→ What is expected: As the lines appear below, please set them down exactly, starting at the first and finishing with the one containing "An arginine, wedged".

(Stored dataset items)
◆ ◆ ◆ ◆ ◆ ◆ ◆
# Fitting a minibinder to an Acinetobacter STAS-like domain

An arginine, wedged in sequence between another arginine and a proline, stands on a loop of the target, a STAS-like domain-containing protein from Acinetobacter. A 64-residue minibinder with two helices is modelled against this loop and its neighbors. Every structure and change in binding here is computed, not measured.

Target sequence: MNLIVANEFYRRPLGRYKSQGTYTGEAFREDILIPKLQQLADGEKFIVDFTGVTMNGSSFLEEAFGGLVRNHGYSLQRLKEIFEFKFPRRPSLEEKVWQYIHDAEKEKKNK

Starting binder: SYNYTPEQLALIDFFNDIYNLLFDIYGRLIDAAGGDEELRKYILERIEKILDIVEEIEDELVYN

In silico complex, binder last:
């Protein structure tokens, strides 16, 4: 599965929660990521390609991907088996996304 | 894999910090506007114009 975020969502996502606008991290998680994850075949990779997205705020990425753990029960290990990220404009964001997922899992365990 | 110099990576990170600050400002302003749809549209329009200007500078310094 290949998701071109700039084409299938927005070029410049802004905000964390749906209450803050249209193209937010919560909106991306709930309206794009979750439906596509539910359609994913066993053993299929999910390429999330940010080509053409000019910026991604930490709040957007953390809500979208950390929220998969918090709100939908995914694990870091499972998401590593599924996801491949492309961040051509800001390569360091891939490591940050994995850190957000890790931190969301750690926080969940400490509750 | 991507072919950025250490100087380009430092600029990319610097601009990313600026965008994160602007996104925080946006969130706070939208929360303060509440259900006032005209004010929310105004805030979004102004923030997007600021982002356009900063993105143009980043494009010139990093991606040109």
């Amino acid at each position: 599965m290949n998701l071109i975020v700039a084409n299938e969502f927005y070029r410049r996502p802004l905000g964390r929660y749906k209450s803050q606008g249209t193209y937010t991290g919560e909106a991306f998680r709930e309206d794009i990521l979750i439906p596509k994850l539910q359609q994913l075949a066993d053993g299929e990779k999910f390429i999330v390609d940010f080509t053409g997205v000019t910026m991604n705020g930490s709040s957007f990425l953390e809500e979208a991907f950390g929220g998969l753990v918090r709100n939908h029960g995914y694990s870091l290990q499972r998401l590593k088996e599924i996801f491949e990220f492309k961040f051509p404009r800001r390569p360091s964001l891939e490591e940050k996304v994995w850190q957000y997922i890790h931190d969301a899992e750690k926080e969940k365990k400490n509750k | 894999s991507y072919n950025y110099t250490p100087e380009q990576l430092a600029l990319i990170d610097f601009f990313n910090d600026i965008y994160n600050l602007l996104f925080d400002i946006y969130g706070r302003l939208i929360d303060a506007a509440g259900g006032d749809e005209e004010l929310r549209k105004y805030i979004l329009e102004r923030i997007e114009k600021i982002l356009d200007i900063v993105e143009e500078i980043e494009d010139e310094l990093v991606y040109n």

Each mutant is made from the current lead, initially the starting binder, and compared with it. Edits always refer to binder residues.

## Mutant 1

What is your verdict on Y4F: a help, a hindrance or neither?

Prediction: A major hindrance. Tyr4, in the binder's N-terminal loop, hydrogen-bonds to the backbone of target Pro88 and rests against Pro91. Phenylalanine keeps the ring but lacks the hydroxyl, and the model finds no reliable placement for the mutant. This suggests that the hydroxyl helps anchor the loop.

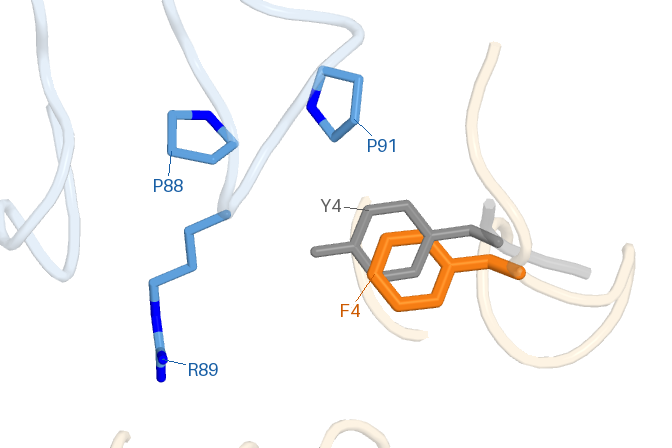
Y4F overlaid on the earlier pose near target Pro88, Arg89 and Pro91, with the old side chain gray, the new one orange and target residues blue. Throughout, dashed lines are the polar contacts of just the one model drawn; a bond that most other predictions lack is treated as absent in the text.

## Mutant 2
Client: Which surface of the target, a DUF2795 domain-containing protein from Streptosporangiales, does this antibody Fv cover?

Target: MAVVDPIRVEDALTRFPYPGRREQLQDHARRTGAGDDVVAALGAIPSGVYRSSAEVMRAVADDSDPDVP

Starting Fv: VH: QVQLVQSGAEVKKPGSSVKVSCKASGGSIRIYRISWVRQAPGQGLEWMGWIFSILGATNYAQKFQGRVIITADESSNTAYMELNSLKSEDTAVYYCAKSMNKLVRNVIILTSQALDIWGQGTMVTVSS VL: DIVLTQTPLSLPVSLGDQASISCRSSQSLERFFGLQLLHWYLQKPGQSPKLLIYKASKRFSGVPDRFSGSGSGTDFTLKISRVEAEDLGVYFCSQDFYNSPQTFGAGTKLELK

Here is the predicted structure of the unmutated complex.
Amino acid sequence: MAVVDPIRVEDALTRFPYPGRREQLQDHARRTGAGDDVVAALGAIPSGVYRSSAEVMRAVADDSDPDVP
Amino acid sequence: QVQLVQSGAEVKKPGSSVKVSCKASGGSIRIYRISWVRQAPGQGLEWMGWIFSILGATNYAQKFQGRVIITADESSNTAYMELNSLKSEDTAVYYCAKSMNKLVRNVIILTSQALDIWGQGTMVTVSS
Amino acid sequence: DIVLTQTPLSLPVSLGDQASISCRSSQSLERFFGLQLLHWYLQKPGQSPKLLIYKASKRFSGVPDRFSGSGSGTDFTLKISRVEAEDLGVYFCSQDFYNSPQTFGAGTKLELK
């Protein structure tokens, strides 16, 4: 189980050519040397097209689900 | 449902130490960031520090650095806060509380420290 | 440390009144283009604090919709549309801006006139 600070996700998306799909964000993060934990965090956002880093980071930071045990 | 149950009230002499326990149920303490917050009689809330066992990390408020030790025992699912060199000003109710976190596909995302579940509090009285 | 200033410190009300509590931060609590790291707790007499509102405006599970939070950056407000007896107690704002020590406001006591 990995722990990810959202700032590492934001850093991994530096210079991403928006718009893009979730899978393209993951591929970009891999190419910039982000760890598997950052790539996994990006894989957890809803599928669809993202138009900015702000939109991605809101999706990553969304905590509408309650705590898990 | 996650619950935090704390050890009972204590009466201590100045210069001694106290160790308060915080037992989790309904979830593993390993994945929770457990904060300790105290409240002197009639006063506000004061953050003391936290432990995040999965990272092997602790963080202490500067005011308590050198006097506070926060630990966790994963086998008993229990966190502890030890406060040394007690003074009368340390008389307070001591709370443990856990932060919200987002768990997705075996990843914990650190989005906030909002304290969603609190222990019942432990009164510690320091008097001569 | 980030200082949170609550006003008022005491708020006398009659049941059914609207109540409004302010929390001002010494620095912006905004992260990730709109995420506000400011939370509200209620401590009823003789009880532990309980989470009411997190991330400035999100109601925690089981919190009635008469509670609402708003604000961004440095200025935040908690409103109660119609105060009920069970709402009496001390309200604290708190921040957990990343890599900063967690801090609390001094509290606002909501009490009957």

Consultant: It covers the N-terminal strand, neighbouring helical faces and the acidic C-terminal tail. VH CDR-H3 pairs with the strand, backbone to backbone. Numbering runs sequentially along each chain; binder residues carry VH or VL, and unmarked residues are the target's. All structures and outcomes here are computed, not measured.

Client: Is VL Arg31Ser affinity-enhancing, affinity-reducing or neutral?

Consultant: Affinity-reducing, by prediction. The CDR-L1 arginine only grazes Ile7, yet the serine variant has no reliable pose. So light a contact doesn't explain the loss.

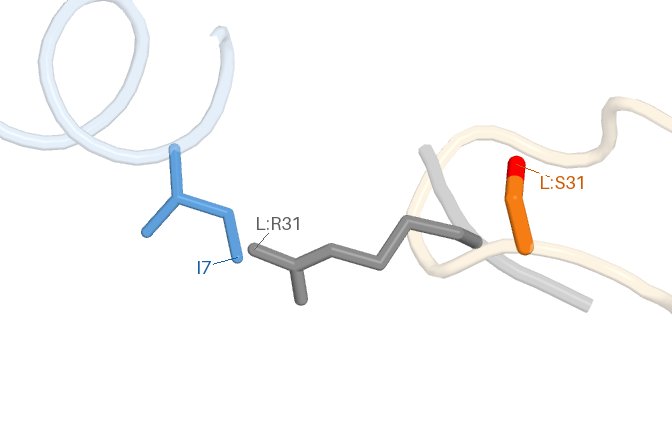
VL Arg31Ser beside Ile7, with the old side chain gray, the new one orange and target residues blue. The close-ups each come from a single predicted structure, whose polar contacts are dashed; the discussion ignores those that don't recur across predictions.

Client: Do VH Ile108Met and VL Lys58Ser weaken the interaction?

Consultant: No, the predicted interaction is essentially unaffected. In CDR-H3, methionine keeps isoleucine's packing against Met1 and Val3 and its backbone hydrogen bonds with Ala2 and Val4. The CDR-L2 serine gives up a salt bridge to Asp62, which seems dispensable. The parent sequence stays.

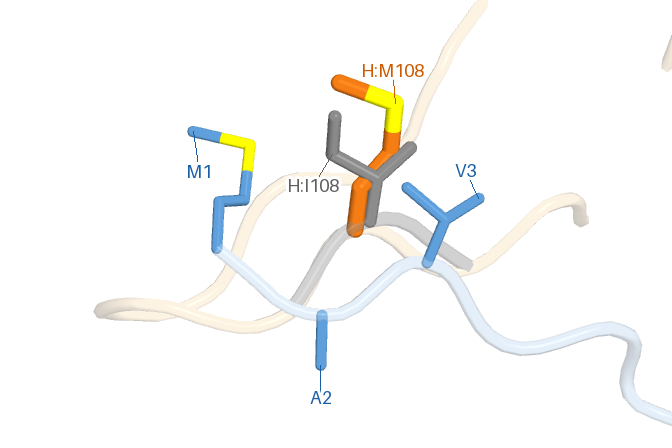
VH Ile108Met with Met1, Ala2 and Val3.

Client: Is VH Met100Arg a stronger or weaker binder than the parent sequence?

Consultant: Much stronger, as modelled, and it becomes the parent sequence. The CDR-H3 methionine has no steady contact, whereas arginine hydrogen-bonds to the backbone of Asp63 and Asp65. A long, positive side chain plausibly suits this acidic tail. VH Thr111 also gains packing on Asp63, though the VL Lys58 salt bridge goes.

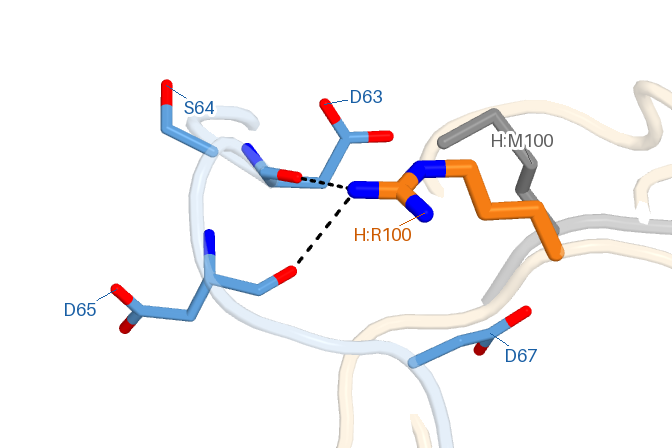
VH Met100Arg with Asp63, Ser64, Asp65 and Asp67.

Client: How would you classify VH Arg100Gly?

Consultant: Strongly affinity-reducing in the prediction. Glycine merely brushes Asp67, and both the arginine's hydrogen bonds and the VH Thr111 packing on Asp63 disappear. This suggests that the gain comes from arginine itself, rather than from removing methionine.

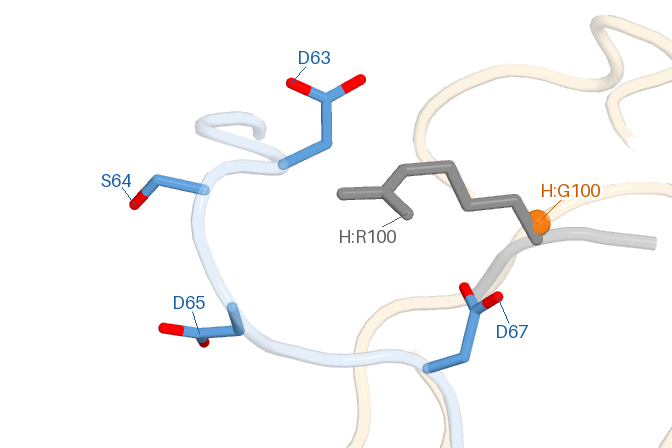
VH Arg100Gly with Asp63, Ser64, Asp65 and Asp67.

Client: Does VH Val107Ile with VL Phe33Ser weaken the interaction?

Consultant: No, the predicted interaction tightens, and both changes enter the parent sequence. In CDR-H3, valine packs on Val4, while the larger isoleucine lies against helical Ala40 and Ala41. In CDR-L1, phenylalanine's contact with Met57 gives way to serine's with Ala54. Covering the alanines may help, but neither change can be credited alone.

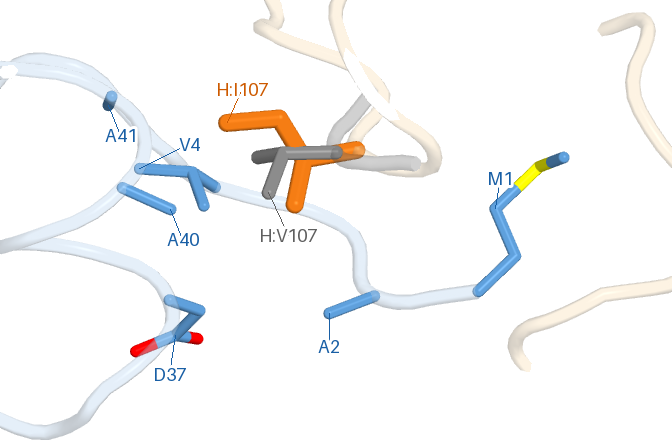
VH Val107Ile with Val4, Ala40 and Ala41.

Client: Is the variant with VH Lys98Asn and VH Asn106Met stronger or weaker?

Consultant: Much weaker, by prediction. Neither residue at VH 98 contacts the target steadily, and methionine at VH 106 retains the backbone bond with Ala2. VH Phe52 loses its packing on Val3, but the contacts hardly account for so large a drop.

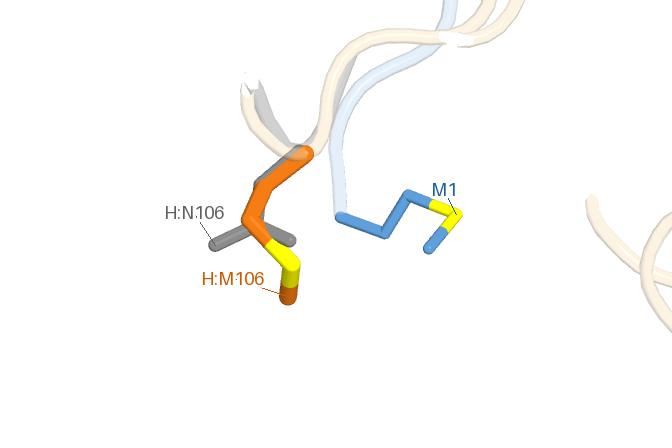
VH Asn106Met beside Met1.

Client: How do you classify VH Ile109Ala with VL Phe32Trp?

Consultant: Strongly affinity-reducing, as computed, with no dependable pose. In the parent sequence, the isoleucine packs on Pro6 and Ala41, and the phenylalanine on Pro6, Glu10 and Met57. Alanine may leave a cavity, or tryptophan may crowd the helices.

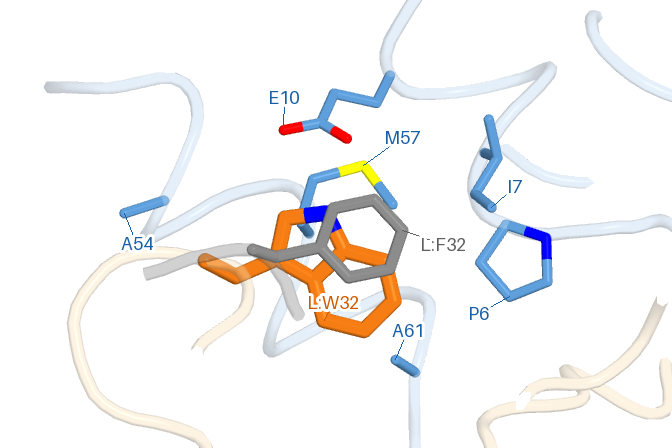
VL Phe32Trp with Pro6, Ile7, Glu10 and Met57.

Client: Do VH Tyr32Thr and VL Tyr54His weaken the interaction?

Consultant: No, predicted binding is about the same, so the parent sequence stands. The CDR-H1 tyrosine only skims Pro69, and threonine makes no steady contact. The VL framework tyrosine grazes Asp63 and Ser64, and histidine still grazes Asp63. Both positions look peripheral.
◆ ◆ ◆ ◆ ◆ ◆ ◆
→ Written solution:
# Fitting a minibinder to an Acinetobacter STAS-like domain

An arginine, wedged in sequence between another arginine and a proline, stands on a loop of the target, a STAS-like domain-containing protein from Acinetobacter. A 64-residue minibinder with two helices is modelled against this loop and its neighbors. Every structure and change in binding here is computed, not measured.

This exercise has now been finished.